И в этот самый момент движение облаков породило новый рефлекс атмосферы, и все мы увидели, как огромный, широченный конец радуги рухнул на дорогу метрах в двадцати от нас по движению, прямо за близким дорожным знаком. Женщины ахнули.
Никто не кинулся, конечно, за лопатами - откапывать клад, но свет, озарявший лица этих простых людей, искалеченных жизнью и самих калечащих, не особо задумываясь над этим, своих ближних и дальних, стал таким нестерпимо сильным, что все они показались на несколько лет моложе, чем они есть на самом деле.
А ведь с детства я запомнил урок физики, на котором наша учительница рассказывала нам, что якобы доказано, что невозможно увидеть такое место, где она начинается, что игра света в воздухе заставит радугу все больше удаляться по мере того, как человек пытается приблизиться к ней.

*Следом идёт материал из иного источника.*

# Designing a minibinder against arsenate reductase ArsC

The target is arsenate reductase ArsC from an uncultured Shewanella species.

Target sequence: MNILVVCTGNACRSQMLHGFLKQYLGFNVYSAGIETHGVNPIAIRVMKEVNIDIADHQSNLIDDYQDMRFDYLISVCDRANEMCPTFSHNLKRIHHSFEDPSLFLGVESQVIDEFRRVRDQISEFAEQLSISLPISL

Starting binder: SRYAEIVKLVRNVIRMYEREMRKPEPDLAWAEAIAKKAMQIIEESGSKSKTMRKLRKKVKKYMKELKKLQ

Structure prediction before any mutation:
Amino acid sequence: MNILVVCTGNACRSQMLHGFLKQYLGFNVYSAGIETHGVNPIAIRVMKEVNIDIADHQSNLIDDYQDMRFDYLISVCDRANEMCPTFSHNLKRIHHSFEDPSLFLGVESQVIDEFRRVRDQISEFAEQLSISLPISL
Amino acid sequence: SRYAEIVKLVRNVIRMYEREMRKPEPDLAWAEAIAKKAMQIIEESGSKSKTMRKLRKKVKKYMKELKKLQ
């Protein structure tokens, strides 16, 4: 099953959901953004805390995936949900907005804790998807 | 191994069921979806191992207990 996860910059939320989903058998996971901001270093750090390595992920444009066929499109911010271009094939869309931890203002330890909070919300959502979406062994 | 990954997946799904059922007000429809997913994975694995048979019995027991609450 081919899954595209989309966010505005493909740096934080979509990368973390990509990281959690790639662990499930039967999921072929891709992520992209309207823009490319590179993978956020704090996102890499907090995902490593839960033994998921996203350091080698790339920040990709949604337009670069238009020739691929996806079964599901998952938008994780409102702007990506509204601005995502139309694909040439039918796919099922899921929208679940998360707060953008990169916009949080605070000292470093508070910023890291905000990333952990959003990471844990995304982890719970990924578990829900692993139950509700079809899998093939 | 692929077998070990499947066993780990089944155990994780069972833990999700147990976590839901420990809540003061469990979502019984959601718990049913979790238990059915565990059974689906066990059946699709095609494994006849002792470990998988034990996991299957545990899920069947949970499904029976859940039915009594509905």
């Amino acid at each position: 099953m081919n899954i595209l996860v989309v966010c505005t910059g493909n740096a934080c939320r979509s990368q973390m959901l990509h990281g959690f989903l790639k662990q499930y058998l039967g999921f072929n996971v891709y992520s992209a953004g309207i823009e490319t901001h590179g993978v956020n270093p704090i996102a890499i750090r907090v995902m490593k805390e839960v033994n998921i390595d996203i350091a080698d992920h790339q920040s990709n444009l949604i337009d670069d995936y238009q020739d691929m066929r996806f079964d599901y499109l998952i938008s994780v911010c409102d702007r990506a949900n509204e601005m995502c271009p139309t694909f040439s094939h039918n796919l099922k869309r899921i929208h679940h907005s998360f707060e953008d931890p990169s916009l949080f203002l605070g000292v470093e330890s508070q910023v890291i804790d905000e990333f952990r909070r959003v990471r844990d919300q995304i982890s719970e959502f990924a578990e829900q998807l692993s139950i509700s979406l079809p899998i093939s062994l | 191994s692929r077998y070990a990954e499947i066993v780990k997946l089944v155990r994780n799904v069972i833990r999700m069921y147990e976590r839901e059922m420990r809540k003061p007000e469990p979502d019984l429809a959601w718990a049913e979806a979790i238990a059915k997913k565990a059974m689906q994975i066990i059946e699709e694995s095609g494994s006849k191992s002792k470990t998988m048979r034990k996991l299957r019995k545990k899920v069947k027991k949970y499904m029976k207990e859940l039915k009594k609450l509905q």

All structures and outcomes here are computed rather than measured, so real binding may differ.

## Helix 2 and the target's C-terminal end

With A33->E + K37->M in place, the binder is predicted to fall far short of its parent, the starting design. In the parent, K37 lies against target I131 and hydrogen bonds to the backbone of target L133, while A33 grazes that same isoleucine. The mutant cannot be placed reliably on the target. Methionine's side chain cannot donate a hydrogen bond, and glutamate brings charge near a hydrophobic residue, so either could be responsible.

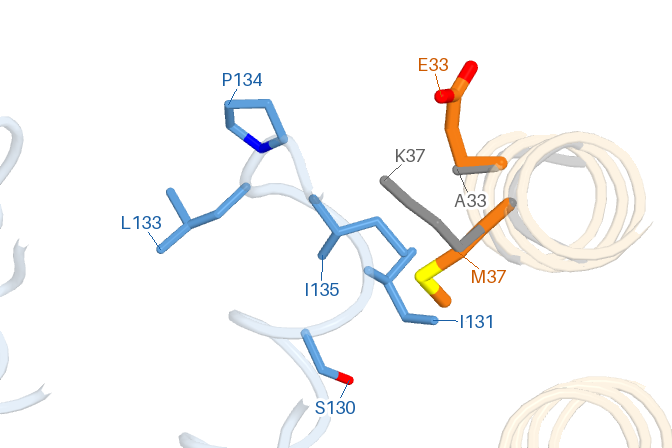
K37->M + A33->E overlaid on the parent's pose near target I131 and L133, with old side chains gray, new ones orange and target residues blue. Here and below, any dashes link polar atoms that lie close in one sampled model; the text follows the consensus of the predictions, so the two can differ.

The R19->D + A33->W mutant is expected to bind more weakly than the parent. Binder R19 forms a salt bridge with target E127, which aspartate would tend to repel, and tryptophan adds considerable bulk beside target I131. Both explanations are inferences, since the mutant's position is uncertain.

Но мы не приближались к ней, радуга сама приблизилась к нам, подарив нам это чудо.
Но прошло некоторое время, облака снова сдвинулись не на много, и волшебный эффект исчез. Постепенно все забыли о чуде и снова вернулись к обсуждению своих бытовых проблем...
“Ну что, увидел то, что должен был?..”
“Кажется, да.”
“И как тебе люди?”
“У них все еще есть шанс. Из любой пропасти можно подняться – если успеешь, если сил хватит, если помогут – хоть кто-нибудь...”
“Вот именно. Ты же смог – а за твоими плечами века и века творения зла. Вспомни, как ты вышел из Тьмы. Как ее владыка не хотел тебя отпускать. Что тогда было?”
“Кто-то сияющий с той стороны Границы протянул мне руку и вырвал меня оттуда. Но когда я оглянулся, я как бы раздвоился, тело мое лежало там же - мертвое и разлагающееся, а я сам был уже в другом облике – том, что имею сейчас...”
“А если они не успеют, если помощь опоздает, если они так и умрут в невежестве, ненавидя и топча друг друга – что же с ними будет...”
“Будет, что-то непременно будет. Я чувствую, что путь их не закончится...”
“А как же рай и ад, и воздаяние за грехи...”
“Рай и ад в наших душах, а Создатель в милосердии своем безграничен. Он даст им еще и еще шанс. В доме его обителей много, разве не он призывал прощать не семь раз а семижды семь. В то время в языках древних это просто была форма выражения бесконечного числа, специального слова для “бесконечности” просто не было в речи. Ваши переводчики об этом забывают – или не знают...”
“Так ты больше не будешь осуждать слабых духом – тех, кто кажется безнадежным?..”
“Я - не Он, силы мои не безграничны. Но я попытаюсь...”
Он замолчал. Я почувствовал, что его зрение разъединилось с моим.
“Приходи когда захочешь, или когда нужно. Полетаем...”
“Приду, друг мой, приду... С тобой интересно...”
Подошел автобус, и самые обычные люди, бывшие только что свидетелями самого обычного чуда, деловито и буднично сели в него и поехали по домам.